Reservoir in West Yorkshire, England

Digley Reservoir is a reservoir located downstream of Bilberry Reservoir, 2 mi south west of Holmfirth, in West Yorkshire, England. The reservoir was planned during the 1930s, with much land being bought for its construction, but it was not completed until 1954.

==History==
A bill was presented before Parliament in October 1936 to enable the Huddersfield Corporation to build a reservoir at Digley, impounding Digley Brook. This was passed in July 1937 as the Huddersfield Corporation Act 1937 (1 Edw. 8 & 1 Geo. 6. c. lxix) and required the purchase of several buildings, including two mills and a pub (the Isle of Skye Inn), though one of the mills was derelict. The reservoir did not open until 1954.

==Recreation==

The area is associated with the TV sitcom ‘Last of the Summer Wine’, which was filmed in Holmfirth and the surrounding areas.
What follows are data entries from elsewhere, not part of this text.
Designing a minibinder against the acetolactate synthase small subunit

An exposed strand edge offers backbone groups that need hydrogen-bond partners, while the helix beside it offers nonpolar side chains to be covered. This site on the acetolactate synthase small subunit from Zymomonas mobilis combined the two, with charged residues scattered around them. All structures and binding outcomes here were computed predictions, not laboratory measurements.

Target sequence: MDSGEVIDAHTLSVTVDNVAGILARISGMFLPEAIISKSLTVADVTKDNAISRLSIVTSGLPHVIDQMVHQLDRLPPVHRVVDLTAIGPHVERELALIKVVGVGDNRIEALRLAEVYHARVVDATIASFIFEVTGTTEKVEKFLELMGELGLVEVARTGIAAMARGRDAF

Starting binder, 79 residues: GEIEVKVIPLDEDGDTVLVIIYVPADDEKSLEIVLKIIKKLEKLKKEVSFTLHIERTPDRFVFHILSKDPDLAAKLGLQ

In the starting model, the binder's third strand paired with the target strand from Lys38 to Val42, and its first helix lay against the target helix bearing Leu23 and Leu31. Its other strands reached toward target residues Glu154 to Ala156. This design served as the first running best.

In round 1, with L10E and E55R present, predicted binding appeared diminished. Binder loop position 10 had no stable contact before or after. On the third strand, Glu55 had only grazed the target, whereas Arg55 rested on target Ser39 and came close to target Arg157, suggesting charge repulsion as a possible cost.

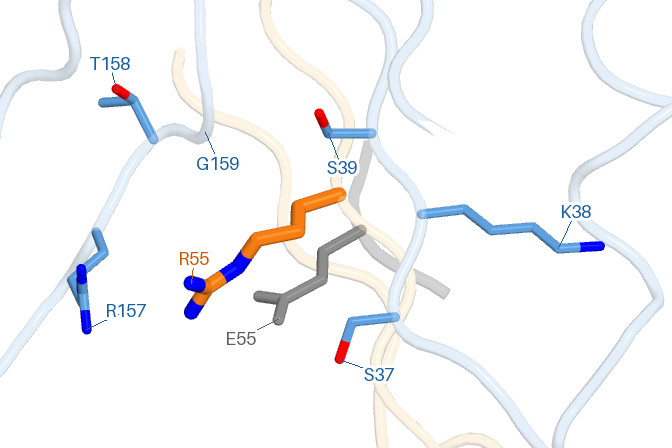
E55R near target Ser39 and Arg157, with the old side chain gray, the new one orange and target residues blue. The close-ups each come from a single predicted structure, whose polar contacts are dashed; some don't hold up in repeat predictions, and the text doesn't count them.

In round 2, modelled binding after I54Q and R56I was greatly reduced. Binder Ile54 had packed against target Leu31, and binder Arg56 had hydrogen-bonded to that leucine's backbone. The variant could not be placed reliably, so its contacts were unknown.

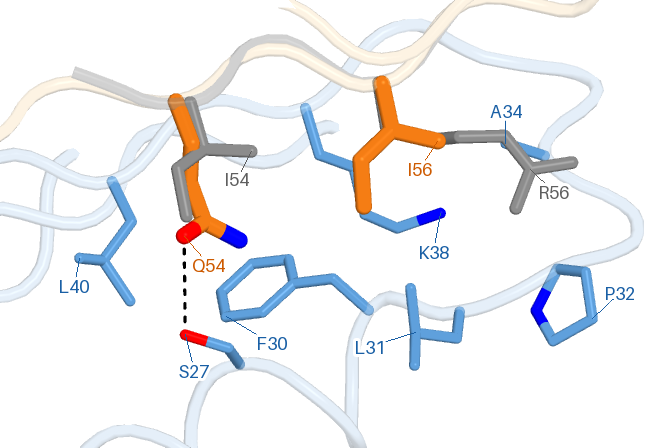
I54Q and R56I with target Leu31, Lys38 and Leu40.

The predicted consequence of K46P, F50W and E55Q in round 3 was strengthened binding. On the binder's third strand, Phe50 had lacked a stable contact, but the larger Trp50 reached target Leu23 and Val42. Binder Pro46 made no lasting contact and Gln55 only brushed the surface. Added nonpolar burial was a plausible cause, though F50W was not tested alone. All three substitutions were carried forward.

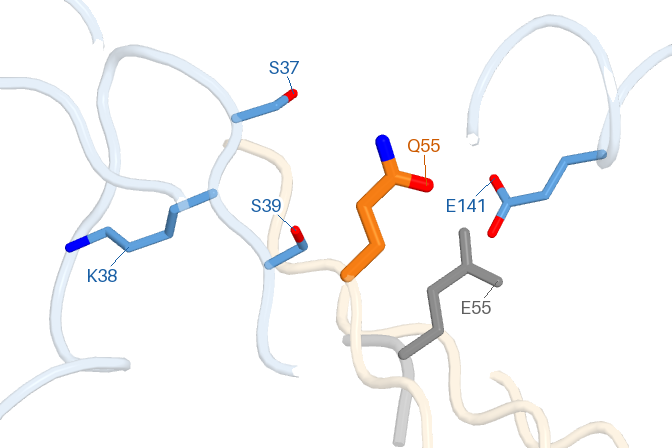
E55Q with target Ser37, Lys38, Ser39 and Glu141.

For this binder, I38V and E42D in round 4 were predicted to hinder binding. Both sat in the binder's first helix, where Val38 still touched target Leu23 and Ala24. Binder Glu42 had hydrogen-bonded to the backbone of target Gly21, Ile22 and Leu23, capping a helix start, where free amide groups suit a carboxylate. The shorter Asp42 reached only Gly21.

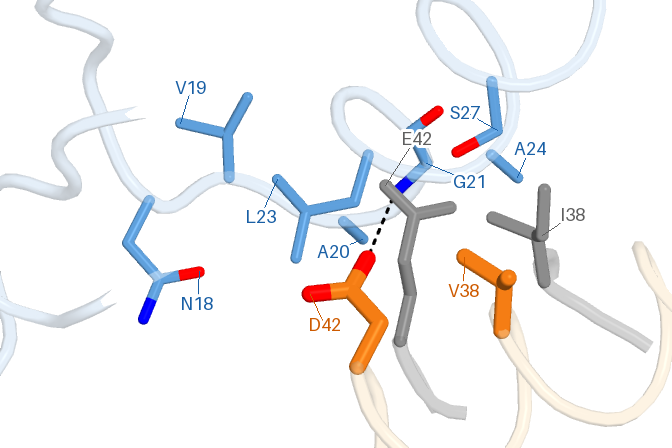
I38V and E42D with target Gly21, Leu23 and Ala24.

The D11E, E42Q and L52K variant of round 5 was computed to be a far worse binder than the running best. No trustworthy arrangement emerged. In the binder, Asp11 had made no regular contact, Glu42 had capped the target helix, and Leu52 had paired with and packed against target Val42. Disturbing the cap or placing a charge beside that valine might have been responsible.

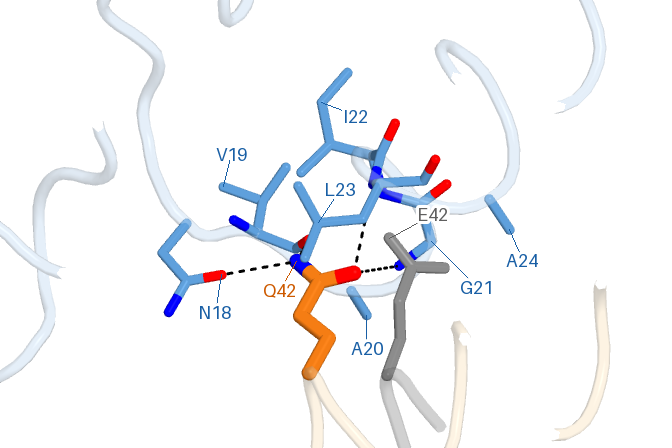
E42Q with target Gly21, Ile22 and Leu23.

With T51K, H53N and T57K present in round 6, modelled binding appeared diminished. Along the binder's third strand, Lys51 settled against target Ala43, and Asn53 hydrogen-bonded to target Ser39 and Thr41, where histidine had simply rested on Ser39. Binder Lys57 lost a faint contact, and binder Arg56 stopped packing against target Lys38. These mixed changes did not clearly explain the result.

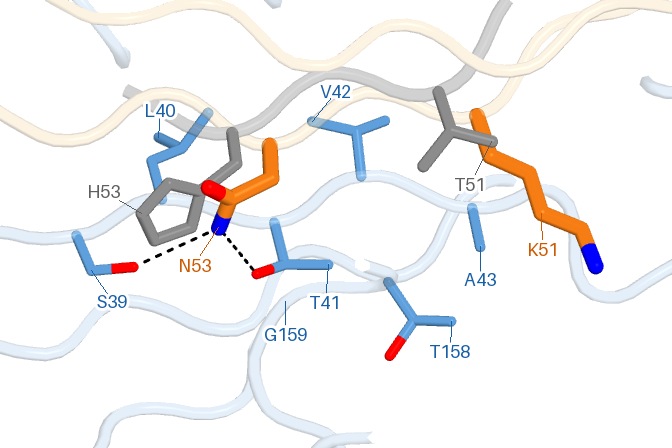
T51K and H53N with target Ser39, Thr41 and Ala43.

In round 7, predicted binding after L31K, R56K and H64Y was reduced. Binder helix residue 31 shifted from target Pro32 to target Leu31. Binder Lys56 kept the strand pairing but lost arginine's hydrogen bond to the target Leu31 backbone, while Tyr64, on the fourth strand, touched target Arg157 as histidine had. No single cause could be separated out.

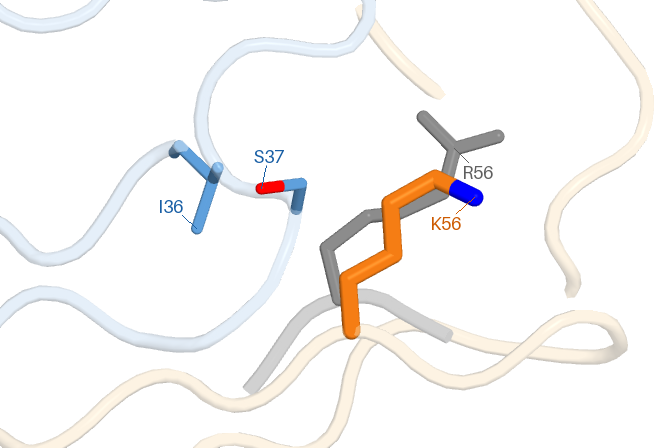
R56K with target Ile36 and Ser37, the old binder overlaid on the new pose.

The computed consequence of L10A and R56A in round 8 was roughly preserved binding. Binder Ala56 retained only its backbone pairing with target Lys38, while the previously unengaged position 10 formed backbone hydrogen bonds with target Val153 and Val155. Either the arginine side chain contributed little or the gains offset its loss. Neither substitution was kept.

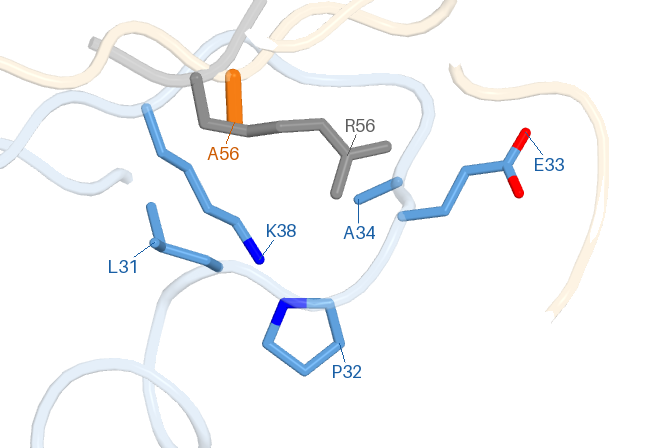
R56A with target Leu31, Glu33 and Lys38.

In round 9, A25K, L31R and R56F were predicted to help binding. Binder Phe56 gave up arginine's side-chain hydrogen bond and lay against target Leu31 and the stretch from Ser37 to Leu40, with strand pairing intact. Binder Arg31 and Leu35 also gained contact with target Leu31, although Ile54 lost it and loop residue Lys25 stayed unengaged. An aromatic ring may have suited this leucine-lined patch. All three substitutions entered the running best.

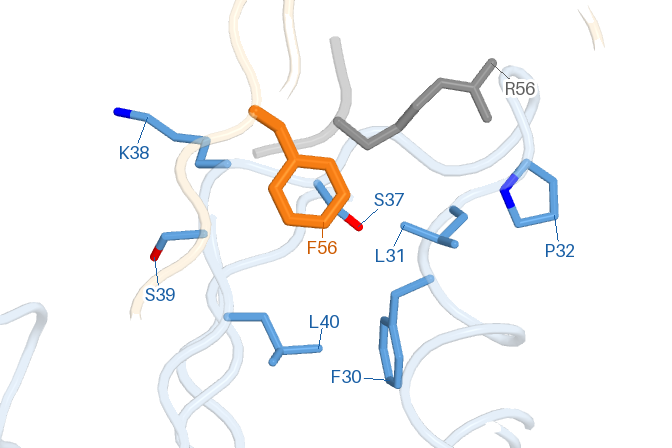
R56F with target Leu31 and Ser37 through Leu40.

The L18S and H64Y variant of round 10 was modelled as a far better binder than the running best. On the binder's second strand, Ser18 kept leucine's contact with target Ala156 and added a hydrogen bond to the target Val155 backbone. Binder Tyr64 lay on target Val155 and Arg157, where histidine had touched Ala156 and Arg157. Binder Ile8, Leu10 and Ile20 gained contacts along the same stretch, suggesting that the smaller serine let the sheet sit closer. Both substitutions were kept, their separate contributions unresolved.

The reservoir has a picnic area, two free car parks and there are also some benches around the lake that provide a quiet place of reflection. There are two main walking routes, the long walking route is 5 mi and goes as far as Blackpool Bridge in Holmfirth. The shorter route is an easy circular Peak District walk around the reservoirs, which starts at the car park at the North Eastern end of the reservoir, off Gibriding Lane. It leads around to the North End of the reservoir on Kirklees Way, passing by Bilberry reservoir through to Digley Wood on the southern side of the water, before returning to the car park using Fieldhead Lane. The reservoir is also one of the waypoints on the Yorkshire Water Way.

The reservoir is a source of water for Yorkshire and Yorkshire Water provide the free car parking plus walking route maps to follow. Their Digley, Bilberry and Beyond Walk is 5.5 mi long and the Digley Walk is 1.5 mi. The Peak District Boundary Walk runs along the west side of the reservoir.